Aunque el 55% de los escoceses se haya pronunciado en contra de la tesis separatista de Alex Salmond, líder del Partido Nacionalista Escocés, la victoria de los unionistas y, concretamente, de David Cameron, primer ministro del Reino Unido, tiene, más bien, un sabor a derrota.
Cameron se había opuesto con fuerza a cualquier iniciativa que supusiera otorgar más prerrogativas a Escocia en torno al manejo de sus finanzas públicas (fijación de gastos e impuestos, fundamentalmente) y de sus políticas de salud y educación (Escocia es, por ejemplo, el único lugar del Reino Unido donde la educación todavía es gratuita).
Pero esa negativa de Cameron fue precisamente la que provocó que la alternativa del “Sí”, es decir, el respaldo a la independencia de Escocia, fuera tomando fuerza entre el electorado.
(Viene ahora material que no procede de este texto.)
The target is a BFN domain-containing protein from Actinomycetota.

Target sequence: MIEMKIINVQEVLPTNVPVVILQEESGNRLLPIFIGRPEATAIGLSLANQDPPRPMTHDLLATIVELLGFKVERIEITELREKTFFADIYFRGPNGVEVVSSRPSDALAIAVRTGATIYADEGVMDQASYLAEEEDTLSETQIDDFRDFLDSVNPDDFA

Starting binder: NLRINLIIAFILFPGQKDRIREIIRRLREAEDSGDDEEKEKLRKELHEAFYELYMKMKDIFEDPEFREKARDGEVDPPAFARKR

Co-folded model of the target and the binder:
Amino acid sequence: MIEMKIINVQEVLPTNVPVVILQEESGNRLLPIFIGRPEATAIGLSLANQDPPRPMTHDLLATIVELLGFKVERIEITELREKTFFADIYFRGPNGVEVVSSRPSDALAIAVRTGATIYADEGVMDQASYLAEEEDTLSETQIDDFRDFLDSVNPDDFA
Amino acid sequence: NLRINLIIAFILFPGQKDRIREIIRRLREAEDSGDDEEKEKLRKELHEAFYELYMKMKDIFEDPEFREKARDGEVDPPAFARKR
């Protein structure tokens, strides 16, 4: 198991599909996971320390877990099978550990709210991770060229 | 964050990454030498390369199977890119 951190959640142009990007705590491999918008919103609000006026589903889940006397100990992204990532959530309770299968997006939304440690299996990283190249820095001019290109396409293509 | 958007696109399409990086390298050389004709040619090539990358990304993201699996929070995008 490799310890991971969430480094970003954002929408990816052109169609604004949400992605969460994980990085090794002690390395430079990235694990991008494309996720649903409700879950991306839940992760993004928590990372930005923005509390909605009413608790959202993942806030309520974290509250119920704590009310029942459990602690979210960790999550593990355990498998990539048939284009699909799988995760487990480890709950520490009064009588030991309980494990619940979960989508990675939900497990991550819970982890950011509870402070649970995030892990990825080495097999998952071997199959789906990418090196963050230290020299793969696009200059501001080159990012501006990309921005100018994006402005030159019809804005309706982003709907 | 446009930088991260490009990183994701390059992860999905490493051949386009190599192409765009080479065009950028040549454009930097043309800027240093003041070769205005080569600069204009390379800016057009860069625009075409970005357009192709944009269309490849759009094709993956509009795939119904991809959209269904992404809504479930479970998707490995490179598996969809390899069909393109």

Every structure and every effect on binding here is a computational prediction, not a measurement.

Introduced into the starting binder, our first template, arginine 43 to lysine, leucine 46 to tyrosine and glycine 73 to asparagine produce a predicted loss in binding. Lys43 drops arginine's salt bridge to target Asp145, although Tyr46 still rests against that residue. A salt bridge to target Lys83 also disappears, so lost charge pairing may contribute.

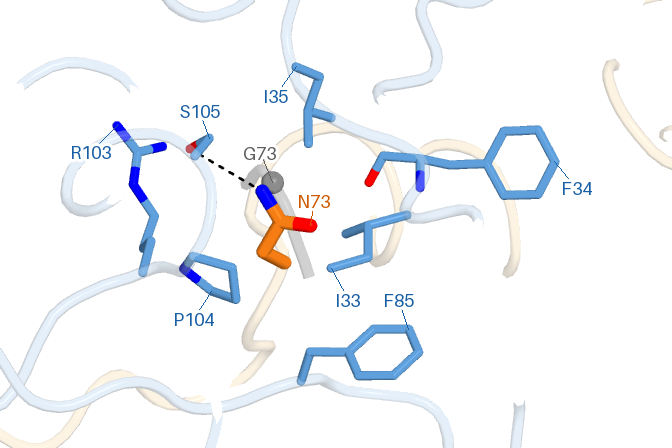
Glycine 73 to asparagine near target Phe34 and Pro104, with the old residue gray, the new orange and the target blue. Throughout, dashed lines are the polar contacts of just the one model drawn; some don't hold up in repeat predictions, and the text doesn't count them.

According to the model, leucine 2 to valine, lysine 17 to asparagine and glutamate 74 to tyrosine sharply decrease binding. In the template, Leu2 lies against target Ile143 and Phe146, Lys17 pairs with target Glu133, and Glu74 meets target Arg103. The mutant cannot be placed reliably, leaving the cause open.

Ese respaldo creció tanto durante las últimas semanas que el mismo premier británico debió presentarse en público para hacer una serie de ofertas autonómicas a los escoceses que antes él mismo consideraba inaceptables.
De esta forma, Gran Bretaña ha logrado conservar una pieza clave de su reino pero, a la vez, ha abierto enormes expectativas en torno a la necesidad de reformar su sistema de gobierno. Por el momento, Cameron ha dicho que las atribuciones autonómicas que recibirá Escocia también serán extendidas a Inglaterra, Gales e Irlanda del Norte. No se sabe, sin embargo, qué podría ocurrir con el Reino Unido, como entidad estatal, si se produjera una descentralización excesiva…
Esto quiere decir que el fantasma del separatismo británico está lejos de ser conjurado. Los movimientos autonómicos surgen, en primera instancia, entre quienes sienten que el Gobierno Central les impone demasiadas cargas impositivas y les entrega pocas contraprestaciones económicas y sociales, a cambio.
El problema está en que los políticos a veces utilizan ese sentimiento de legítima inconformidad para promover agendas más radicales que apelan a nacionalismos extremos; y ya sabemos que los experimentos políticos que exaltan valores excesivamente localistas terminan siendo un desastre.
Los movimientos nacionalistas –que también sufren países como España e Italia– minan el “Legado de Europa”, como lo llamó un editor de Stefan Zweig. Para Zweig, aquel legado era la conciencia libertaria y humanista que fuera inaugurada por Montaigne, continuada luego por Shakespeare y Goethe, y que perdura gracias a Rainer María Rilke y a Joseph Roth, por ejemplo.
Más que un continente, Europa era para Zweig una “patria espiritual”, un lugar que él vio estallar en pedazos precisamente a causa de nacionalismos exacerbados. Los líderes autonomistas deberían tomar nota de las lúcidas advertencias que, en su momento, hiciera este escritor austríaco.